Вильгельму пришлось бежать: другого выхода он не видел. Вначале он направился во владения своего брата, в Готторп-Гольштейн, который тогда относился к Дании23. 2 ноября генерал Лагранж, занявший его дворец в Касселе, стал генералом-губернатором; через два дня Лагранж выпустил прокламацию, в которой официально объявлял о конфискации всех активов беглого курфюрста и угрожал всем, кто намерен укрывать их, военным трибуналом.
Если верить легенде, именно в то критическое время Вильгельм обратился к своему верному придворному поставщику Ротшильду, поспешно поручив его заботам все свое движимое имущество: «Французская армия уже вступала во Франкфурт, когда Ротшильду удалось закопать сокровища курфюрста в углу своего маленького сада. Свое собственное имущество, которое, в пересчете на деньги, равнялось примерно 40 тысячам талеров, он не спрятал, хорошо понимая: если он так поступит, у него проведут тщательный обыск и тогда найдут и заберут не только его имущество, но и имущество курфюрста.
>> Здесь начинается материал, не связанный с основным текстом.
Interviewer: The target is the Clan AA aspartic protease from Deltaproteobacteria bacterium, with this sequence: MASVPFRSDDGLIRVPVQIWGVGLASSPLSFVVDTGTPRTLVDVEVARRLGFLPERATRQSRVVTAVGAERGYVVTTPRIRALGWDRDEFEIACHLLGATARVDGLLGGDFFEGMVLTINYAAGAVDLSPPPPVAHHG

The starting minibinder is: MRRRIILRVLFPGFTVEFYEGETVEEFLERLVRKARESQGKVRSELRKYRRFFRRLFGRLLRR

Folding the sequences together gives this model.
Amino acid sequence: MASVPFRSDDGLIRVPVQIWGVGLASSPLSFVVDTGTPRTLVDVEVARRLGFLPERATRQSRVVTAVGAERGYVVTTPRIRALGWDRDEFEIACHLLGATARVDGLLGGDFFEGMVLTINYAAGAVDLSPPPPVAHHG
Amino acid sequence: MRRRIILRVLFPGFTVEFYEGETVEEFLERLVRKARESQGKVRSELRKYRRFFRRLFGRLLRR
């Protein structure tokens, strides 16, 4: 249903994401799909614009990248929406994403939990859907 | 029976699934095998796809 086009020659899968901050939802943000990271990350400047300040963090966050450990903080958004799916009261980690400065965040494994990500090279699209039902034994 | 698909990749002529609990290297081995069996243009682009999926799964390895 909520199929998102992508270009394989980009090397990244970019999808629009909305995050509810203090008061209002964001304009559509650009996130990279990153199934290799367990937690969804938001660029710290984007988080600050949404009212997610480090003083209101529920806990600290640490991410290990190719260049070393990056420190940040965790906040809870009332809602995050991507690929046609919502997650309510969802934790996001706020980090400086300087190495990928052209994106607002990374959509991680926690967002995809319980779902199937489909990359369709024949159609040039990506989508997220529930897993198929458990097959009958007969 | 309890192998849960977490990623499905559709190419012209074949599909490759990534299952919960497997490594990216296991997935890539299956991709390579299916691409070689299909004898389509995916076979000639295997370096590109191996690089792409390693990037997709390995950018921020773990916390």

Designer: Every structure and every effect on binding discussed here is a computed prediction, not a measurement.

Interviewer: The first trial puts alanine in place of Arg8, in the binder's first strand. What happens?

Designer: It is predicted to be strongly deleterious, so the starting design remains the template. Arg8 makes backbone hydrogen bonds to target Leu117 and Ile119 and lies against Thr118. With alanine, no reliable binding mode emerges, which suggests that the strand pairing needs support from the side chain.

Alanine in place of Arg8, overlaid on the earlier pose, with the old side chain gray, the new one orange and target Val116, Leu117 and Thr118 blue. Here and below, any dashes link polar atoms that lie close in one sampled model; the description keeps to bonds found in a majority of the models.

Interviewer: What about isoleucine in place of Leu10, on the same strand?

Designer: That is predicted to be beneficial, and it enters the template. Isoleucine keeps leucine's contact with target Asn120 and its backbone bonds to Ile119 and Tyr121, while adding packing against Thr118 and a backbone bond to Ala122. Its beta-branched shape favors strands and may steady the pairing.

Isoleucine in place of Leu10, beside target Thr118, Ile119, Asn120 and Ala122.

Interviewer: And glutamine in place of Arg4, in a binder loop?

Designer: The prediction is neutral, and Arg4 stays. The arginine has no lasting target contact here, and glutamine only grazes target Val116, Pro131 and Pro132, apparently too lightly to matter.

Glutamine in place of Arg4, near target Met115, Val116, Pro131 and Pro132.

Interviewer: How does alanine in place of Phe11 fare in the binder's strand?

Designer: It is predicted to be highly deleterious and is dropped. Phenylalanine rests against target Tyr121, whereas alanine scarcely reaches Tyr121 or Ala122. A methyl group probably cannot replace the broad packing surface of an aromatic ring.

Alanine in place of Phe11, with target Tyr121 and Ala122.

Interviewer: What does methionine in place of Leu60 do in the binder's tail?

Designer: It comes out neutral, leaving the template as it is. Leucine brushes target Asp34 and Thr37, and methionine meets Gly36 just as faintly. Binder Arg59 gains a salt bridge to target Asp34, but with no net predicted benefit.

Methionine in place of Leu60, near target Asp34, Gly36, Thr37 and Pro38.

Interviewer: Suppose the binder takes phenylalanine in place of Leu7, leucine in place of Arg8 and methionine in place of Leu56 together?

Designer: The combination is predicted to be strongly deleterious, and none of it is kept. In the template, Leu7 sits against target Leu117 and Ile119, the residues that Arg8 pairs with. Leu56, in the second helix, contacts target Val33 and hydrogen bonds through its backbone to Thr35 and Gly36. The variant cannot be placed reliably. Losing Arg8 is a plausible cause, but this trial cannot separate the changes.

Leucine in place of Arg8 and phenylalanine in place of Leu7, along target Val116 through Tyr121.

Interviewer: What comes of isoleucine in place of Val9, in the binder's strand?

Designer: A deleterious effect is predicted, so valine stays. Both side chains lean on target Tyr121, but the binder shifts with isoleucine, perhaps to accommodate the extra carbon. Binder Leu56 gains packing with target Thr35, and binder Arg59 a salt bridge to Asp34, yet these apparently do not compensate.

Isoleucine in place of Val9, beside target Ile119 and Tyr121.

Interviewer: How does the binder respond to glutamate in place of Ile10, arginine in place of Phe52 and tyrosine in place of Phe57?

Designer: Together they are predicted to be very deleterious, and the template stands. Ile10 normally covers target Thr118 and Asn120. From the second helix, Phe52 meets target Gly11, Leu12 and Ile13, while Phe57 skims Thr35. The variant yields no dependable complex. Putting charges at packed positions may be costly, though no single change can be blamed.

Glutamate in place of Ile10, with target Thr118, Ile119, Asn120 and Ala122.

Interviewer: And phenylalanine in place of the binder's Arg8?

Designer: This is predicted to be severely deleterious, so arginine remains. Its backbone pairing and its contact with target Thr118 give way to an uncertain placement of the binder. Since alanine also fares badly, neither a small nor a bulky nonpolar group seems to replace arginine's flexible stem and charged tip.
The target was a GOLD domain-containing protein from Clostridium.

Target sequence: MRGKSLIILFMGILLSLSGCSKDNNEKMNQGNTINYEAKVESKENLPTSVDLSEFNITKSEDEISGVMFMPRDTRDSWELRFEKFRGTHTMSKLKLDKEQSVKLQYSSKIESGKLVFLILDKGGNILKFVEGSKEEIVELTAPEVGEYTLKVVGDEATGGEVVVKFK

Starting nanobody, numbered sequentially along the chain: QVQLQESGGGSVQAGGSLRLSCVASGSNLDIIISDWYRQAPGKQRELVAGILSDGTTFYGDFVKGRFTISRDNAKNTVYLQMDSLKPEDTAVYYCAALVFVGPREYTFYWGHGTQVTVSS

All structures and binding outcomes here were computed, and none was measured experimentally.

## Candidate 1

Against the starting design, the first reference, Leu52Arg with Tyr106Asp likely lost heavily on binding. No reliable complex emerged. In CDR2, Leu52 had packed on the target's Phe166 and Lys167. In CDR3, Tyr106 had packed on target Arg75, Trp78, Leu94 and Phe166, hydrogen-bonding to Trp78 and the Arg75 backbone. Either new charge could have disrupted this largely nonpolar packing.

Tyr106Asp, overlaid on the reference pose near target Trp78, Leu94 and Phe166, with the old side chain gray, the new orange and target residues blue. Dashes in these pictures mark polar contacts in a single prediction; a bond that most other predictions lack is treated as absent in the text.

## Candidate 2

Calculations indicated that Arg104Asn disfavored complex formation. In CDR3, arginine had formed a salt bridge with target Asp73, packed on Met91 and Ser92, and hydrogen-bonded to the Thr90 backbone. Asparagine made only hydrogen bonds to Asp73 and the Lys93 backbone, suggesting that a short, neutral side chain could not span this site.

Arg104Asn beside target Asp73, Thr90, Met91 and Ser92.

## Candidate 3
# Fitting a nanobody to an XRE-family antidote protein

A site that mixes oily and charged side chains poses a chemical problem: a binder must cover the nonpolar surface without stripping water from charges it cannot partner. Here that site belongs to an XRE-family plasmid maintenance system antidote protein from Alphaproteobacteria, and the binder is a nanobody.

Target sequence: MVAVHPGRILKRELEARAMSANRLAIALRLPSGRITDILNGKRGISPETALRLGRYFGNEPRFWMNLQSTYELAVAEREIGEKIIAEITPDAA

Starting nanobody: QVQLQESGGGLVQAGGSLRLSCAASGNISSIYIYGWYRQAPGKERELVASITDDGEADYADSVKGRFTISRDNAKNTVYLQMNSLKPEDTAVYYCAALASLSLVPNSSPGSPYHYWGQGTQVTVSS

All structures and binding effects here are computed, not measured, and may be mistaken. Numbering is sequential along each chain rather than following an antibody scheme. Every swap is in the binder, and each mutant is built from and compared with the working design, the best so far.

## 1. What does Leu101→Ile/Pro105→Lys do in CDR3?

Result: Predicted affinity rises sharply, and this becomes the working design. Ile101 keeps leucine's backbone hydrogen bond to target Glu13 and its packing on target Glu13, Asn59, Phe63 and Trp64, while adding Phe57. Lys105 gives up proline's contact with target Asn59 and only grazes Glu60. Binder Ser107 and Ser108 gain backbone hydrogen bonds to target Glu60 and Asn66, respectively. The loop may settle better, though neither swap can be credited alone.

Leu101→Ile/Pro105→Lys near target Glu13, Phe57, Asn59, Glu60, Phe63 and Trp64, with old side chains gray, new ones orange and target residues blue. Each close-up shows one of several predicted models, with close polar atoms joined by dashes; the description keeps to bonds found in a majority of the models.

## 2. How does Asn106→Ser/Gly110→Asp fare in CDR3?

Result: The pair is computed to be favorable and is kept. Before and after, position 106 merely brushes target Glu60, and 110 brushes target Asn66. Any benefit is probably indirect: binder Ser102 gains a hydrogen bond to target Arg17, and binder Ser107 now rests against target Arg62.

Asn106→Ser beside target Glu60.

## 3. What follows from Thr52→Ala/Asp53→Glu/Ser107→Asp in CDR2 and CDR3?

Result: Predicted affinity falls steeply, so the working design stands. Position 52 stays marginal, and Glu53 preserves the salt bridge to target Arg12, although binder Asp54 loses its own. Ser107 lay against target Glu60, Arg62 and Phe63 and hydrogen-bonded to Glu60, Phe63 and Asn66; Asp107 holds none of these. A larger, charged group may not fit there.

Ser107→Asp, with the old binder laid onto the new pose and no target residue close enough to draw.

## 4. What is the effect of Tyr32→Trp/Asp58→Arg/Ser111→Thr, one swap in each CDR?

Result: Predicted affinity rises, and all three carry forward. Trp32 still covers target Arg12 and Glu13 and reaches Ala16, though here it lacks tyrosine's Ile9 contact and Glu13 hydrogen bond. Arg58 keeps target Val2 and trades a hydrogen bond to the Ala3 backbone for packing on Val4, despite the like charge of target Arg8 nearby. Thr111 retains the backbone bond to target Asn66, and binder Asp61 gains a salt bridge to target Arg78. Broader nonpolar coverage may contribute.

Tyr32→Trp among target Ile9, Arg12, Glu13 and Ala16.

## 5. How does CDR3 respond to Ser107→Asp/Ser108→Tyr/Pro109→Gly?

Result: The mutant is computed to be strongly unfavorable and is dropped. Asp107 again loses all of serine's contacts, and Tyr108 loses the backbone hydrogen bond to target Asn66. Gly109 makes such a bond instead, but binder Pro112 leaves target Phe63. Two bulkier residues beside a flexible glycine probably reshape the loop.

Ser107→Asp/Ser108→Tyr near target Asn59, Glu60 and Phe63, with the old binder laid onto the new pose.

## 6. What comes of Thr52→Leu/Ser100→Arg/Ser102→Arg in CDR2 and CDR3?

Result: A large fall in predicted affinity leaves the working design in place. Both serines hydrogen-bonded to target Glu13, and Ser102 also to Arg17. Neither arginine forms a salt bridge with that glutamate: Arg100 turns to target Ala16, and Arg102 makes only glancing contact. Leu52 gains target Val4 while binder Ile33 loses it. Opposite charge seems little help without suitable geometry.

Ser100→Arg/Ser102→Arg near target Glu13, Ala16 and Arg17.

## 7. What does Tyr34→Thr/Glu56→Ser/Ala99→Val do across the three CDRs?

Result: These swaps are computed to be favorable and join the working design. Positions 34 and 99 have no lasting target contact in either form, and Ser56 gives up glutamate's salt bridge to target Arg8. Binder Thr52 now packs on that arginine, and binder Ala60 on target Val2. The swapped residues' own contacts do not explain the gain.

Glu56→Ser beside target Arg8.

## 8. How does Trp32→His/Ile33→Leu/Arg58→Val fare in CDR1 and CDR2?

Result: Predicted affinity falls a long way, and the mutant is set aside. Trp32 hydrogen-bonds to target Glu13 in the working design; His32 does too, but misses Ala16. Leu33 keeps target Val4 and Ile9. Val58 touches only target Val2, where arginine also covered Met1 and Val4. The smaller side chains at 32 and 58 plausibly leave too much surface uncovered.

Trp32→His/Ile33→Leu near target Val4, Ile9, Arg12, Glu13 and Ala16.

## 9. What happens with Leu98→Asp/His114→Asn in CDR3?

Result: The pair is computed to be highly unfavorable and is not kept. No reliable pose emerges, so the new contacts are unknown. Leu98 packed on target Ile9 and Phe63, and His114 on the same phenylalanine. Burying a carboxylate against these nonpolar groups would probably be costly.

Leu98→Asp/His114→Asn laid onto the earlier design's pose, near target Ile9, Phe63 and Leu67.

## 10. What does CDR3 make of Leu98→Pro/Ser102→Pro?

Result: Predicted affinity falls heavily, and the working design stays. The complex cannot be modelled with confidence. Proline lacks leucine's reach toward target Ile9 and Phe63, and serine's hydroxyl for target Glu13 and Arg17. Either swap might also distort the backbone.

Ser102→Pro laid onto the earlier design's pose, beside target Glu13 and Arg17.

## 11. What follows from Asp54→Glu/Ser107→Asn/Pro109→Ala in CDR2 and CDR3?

Республиканцы, которые, подобно древним филистимлянам, напали на Ротшильда, не оставили ему ни талера из его денег и ценностей. Более того, его, как и остальных евреев и граждан города, ввергли в крайнюю бедность, однако сокровище курфюрста было надежно спрятано…»
Согласно одной довольно распространенной версии, опубликованной в одной английской газете в 1836 г., после того как Майер Амшель в конце концов вернул деньги Вильгельму, тот ответил: «Я не возьму ни проценты, которые ты по своей честности мне предлагаешь, ни весь капитал из твоих рук. Процентов будет недостаточно, чтобы восполнить то, чего ты лишился, спасая мое имущество; и пусть мои деньги останутся в твоем распоряжении еще на двадцать лет всего под два процента».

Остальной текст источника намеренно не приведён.